Hunter Biden’s Missing Laptop: It Wasn’t a Hoax

After three years of the New York Post and Fox News reporting on it, and the NYT and CNN (et al.) debunking it, the truth is out. On Mar. 17, the Times quietly acknowledged that it has been wrong. The story of Hunter Biden’s laptop – with all its incriminating evidence – was not a “conspiracy theory.”

The contents of the laptop show that, during the time his father was vice president, Hunter and his uncle James were receiving millions of dollars from foreign countries. For example:

* The Chinese conglomerate CEFC China Energy paid Hunter $6 million for “consulting” and “legal” fees, and another $1 million for finding a US lawyer to defend Patrick Ho, a Chinese spy.

* The Bidens also received a $3.5 million wire transfer from Elena Baturina, the widow of Russian oligarch Yury Luzhkov, the former mayor of Moscow.

Other deals were done in Qatar, Russia, and Ukraine.

The story originally broke on Oct. 14, 2020, when the Post ran a front-page story, detailing how emails from the laptop tied Hunter and his father to Ukrainian business partners.

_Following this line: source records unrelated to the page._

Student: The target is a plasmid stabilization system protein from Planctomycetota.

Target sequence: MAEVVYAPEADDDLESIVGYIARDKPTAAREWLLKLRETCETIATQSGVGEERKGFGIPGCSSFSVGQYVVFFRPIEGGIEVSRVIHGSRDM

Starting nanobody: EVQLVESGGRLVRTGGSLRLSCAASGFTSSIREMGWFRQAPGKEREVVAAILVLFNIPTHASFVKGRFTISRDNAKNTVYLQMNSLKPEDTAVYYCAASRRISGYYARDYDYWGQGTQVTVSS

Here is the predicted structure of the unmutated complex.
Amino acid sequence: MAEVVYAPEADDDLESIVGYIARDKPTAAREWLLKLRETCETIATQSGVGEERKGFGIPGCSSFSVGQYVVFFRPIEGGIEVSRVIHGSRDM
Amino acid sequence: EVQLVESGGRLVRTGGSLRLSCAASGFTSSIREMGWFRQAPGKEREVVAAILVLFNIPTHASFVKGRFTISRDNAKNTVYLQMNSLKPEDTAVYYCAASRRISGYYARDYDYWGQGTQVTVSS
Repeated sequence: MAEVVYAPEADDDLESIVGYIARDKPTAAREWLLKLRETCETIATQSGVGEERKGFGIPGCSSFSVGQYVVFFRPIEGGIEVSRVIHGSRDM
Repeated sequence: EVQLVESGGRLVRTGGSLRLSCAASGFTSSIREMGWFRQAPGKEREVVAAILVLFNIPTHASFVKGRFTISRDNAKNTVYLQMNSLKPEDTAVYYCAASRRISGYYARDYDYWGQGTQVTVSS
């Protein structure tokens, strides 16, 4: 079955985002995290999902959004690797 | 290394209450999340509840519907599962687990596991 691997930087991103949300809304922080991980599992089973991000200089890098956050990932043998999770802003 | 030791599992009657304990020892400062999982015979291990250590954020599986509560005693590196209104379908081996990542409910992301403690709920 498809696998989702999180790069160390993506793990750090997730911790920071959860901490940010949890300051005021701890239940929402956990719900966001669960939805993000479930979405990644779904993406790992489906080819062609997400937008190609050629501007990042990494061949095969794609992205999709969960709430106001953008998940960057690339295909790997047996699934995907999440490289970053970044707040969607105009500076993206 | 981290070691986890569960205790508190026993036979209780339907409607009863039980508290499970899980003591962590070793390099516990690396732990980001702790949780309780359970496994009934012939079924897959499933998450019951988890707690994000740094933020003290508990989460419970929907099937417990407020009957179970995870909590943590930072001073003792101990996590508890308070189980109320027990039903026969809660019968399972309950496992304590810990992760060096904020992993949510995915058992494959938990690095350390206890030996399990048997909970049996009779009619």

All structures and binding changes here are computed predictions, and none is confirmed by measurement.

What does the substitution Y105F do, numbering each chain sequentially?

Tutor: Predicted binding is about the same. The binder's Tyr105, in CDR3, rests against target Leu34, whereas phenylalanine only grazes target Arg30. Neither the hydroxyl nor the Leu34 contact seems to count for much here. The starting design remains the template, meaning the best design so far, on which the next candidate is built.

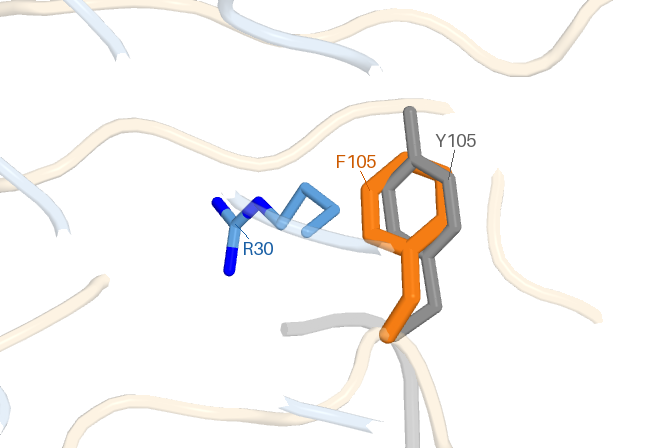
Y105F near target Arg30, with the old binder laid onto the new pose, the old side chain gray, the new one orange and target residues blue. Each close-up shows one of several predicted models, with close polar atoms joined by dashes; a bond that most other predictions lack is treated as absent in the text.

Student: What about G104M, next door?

It was dismissed as fake news by the mainstream media, social media, and even some US intelligence officials. You may remember the big ad placed in the NYT by 50 former intelligence officials, including former CIA Director John Brennan and James Clapper, calling the laptop story “Russian disinformation.” You may also remember that Twitter deplatformed the Post for two weeks.

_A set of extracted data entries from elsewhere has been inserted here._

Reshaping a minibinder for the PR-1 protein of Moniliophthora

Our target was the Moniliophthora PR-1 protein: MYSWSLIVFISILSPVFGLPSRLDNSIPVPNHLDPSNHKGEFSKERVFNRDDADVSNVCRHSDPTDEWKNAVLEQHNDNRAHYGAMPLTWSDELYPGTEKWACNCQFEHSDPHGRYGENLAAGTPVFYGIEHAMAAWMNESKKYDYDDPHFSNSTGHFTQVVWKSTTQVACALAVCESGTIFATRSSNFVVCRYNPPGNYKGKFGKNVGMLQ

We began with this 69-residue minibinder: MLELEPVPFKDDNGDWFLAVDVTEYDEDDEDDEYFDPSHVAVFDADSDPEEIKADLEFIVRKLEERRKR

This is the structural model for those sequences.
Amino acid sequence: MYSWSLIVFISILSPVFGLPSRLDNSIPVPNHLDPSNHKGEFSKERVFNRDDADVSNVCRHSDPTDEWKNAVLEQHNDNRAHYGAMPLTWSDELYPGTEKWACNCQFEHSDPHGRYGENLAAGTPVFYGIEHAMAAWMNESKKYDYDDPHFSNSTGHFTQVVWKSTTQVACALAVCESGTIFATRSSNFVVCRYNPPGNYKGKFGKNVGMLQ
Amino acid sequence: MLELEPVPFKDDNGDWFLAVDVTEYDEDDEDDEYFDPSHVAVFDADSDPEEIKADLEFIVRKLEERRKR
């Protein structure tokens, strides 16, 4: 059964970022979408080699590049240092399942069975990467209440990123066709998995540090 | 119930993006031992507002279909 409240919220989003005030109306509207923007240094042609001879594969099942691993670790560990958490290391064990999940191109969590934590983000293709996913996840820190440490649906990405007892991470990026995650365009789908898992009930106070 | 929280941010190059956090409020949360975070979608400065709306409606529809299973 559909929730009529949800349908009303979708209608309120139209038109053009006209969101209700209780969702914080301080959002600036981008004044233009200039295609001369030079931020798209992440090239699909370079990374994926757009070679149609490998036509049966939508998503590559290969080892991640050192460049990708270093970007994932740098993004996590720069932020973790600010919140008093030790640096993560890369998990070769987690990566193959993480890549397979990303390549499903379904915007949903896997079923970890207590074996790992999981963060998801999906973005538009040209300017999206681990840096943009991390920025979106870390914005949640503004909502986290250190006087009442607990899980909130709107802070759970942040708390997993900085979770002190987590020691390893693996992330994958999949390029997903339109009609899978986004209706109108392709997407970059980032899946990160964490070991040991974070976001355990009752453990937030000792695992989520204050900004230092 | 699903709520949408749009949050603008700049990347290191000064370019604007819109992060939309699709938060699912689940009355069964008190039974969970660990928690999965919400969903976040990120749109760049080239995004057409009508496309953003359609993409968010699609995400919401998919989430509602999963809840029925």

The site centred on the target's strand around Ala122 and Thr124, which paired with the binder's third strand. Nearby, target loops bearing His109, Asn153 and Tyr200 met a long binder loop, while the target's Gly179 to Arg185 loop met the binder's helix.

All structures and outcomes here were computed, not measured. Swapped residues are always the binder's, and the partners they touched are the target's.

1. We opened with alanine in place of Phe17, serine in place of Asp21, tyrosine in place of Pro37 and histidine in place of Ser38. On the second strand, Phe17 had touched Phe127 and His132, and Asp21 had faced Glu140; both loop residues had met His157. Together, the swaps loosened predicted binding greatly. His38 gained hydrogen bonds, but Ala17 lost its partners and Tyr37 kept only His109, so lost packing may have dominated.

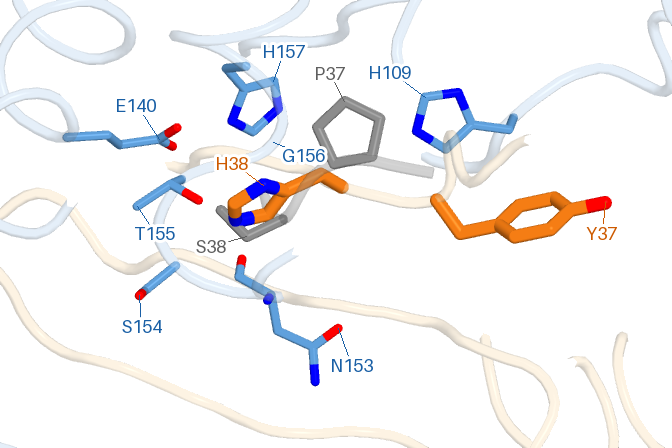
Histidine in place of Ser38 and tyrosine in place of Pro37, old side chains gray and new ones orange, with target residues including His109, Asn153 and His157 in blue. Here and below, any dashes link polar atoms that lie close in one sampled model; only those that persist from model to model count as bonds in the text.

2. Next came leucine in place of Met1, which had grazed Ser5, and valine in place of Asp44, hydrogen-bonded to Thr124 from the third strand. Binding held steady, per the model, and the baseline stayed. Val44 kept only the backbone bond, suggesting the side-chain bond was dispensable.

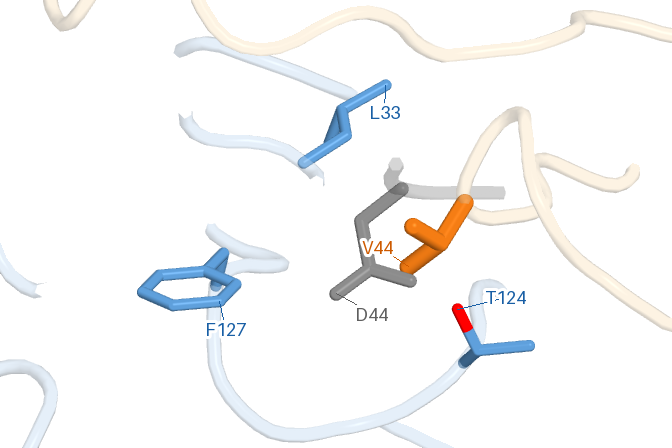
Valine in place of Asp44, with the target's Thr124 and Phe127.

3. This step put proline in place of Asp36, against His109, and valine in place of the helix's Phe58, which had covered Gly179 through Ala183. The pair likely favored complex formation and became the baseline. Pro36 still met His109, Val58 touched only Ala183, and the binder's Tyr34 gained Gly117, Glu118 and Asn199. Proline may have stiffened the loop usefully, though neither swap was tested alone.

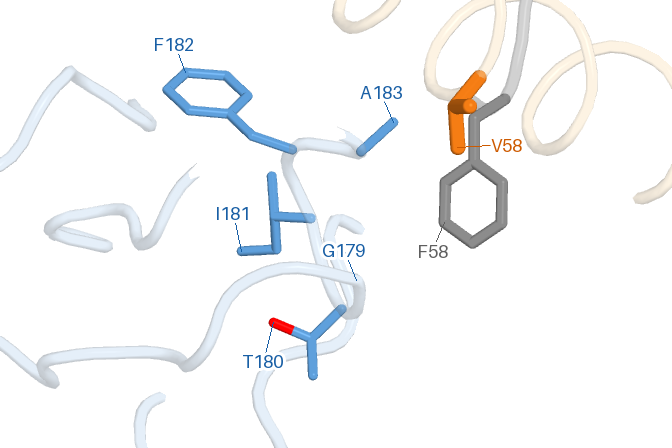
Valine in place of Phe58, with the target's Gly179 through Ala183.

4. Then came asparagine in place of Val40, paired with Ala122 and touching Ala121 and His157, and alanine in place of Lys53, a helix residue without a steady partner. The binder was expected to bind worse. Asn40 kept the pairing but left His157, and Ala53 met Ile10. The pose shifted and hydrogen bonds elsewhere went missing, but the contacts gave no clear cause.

Throughout the 2020 campaign, Joe Biden repeatedly denied any knowledge of or connection to Hunter’s overseas business. During the second presidential debate, he claimed that stories about his son’s laptop were “a Russian plant.”

After the NYT admitted that there was indeed a real story here, The Washington Post followed suit. And since then, facts have been gradually coming to light.